§ **What is needed**: Copy, from the entries below, each line in which the string "made" appears.

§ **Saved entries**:

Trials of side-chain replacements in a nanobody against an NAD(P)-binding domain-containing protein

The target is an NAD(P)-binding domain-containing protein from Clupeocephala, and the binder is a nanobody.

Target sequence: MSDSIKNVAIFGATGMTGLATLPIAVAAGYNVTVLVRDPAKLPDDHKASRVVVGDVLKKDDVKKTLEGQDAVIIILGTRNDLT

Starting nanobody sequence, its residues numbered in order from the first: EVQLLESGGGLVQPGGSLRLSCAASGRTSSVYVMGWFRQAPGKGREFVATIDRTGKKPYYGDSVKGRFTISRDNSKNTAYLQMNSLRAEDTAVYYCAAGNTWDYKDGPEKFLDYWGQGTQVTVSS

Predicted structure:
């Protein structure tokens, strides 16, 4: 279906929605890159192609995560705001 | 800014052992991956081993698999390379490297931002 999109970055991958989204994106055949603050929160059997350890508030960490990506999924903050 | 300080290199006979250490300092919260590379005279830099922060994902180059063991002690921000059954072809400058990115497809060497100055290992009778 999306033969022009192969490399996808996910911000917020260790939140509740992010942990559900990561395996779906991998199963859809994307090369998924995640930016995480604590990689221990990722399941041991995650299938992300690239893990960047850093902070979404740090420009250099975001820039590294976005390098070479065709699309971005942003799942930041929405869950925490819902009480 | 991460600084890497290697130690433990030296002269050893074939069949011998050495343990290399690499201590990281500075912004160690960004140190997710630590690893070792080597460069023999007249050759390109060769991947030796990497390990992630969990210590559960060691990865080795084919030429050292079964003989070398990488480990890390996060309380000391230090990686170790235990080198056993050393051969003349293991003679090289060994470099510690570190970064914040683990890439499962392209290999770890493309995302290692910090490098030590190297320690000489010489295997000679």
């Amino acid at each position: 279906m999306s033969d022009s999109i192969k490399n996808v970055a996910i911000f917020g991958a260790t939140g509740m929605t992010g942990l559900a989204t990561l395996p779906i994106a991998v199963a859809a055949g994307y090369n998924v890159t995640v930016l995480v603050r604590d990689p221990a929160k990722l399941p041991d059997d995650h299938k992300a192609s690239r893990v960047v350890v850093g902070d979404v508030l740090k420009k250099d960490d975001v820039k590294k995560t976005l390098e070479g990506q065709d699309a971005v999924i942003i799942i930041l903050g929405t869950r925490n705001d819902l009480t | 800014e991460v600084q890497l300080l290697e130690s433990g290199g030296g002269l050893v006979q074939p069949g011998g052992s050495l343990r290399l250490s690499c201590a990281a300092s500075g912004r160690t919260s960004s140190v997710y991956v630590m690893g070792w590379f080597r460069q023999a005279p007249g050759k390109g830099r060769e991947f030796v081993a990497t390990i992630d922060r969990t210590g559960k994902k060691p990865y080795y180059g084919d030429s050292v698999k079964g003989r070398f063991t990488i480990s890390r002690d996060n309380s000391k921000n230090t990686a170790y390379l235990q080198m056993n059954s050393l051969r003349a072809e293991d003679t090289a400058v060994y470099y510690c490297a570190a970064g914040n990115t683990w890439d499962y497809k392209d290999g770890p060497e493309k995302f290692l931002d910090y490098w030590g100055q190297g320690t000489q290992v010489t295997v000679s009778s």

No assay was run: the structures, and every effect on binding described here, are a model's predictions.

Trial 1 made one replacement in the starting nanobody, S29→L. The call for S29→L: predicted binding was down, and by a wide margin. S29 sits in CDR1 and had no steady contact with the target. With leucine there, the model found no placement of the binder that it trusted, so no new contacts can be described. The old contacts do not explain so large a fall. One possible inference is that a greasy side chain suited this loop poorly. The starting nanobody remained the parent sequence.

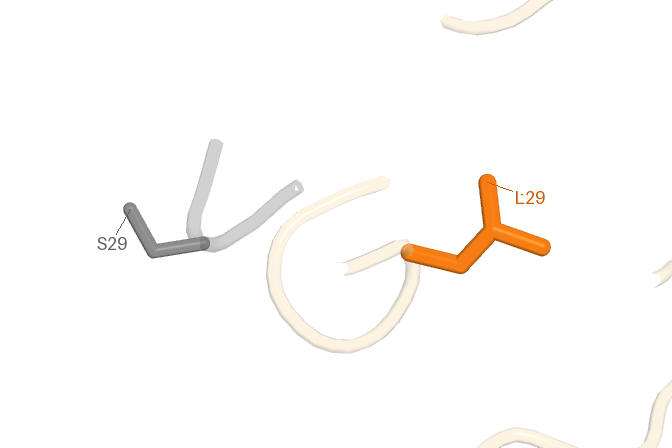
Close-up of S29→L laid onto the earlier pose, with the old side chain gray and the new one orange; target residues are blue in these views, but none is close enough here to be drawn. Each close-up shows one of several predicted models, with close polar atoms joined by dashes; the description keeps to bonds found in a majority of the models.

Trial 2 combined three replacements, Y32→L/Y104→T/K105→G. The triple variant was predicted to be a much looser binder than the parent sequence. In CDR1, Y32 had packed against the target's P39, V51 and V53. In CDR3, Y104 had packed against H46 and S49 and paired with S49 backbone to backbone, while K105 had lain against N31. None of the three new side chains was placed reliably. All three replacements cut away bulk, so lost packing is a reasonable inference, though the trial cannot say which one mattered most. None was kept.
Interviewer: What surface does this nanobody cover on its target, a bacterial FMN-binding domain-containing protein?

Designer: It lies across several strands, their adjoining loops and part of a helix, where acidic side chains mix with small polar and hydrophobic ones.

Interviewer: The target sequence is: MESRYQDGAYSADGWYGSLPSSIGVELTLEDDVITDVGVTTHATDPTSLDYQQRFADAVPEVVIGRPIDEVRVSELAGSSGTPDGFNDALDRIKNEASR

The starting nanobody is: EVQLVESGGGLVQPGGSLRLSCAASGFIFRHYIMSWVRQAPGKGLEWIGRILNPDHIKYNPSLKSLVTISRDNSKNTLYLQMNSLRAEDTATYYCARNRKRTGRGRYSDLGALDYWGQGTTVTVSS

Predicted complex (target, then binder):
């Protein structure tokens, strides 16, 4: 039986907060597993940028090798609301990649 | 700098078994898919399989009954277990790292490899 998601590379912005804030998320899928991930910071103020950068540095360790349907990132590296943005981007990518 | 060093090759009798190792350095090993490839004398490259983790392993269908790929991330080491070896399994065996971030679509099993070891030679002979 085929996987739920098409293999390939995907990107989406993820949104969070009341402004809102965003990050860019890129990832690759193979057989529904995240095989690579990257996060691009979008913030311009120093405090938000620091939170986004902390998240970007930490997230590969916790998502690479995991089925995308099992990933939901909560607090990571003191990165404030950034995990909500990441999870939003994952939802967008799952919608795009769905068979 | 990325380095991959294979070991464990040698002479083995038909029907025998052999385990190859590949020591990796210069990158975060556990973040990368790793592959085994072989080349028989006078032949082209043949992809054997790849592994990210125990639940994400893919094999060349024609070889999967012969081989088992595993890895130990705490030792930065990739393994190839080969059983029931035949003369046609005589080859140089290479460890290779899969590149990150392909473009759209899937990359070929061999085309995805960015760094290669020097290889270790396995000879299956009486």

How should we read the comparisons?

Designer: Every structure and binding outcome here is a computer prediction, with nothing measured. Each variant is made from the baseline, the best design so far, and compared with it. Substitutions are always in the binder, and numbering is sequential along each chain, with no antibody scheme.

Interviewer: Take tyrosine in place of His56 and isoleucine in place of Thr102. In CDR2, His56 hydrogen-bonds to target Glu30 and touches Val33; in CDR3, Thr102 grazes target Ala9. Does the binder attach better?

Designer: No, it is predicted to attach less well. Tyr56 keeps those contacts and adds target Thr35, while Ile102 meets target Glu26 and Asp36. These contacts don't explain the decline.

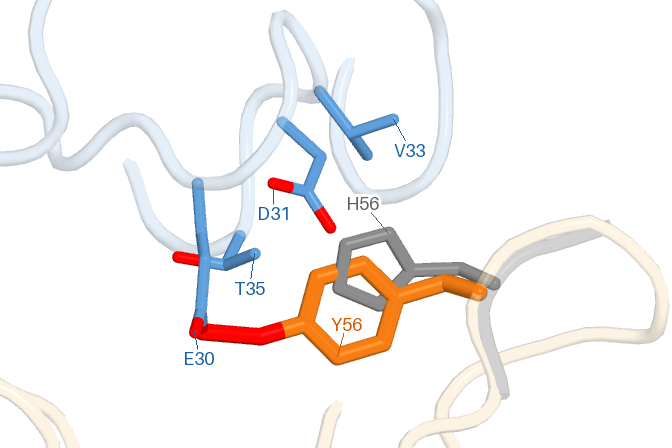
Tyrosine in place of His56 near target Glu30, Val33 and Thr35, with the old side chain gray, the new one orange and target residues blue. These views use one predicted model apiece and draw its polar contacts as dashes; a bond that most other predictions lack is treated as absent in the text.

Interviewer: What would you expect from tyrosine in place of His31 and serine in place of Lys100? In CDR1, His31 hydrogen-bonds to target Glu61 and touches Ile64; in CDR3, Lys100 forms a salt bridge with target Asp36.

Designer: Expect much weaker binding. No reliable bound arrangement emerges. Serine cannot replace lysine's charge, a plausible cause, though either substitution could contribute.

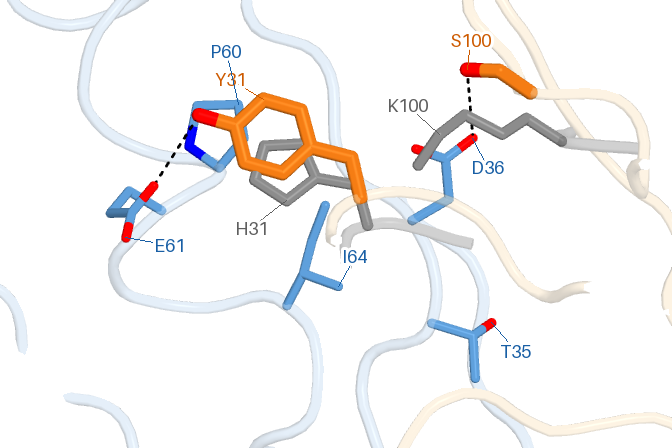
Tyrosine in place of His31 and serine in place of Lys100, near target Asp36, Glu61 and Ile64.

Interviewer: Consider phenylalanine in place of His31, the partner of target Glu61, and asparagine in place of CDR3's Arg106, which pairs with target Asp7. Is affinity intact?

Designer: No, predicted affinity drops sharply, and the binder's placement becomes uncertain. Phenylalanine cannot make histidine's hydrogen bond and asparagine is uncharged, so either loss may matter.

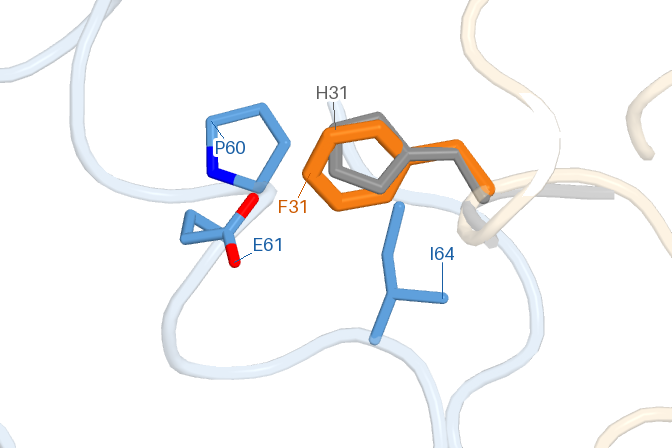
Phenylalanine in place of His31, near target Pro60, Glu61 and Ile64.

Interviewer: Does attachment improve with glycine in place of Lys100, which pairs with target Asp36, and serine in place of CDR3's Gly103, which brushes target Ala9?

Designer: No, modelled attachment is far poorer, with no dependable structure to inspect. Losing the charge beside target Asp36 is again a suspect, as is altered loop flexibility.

§ **Finished exercise**:
Trial 1 made one replacement in the starting nanobody, S29→L. The call for S29→L: predicted binding was down, and by a wide margin. S29 sits in CDR1 and had no steady contact with the target. With leucine there, the model found no placement of the binder that it trusted, so no new contacts can be described. The old contacts do not explain so large a fall. One possible inference is that a greasy side chain suited this loop poorly. The starting nanobody remained the parent sequence.
Designer: Every structure and binding outcome here is a computer prediction, with nothing measured. Each variant is made from the baseline, the best design so far, and compared with it. Substitutions are always in the binder, and numbering is sequential along each chain, with no antibody scheme.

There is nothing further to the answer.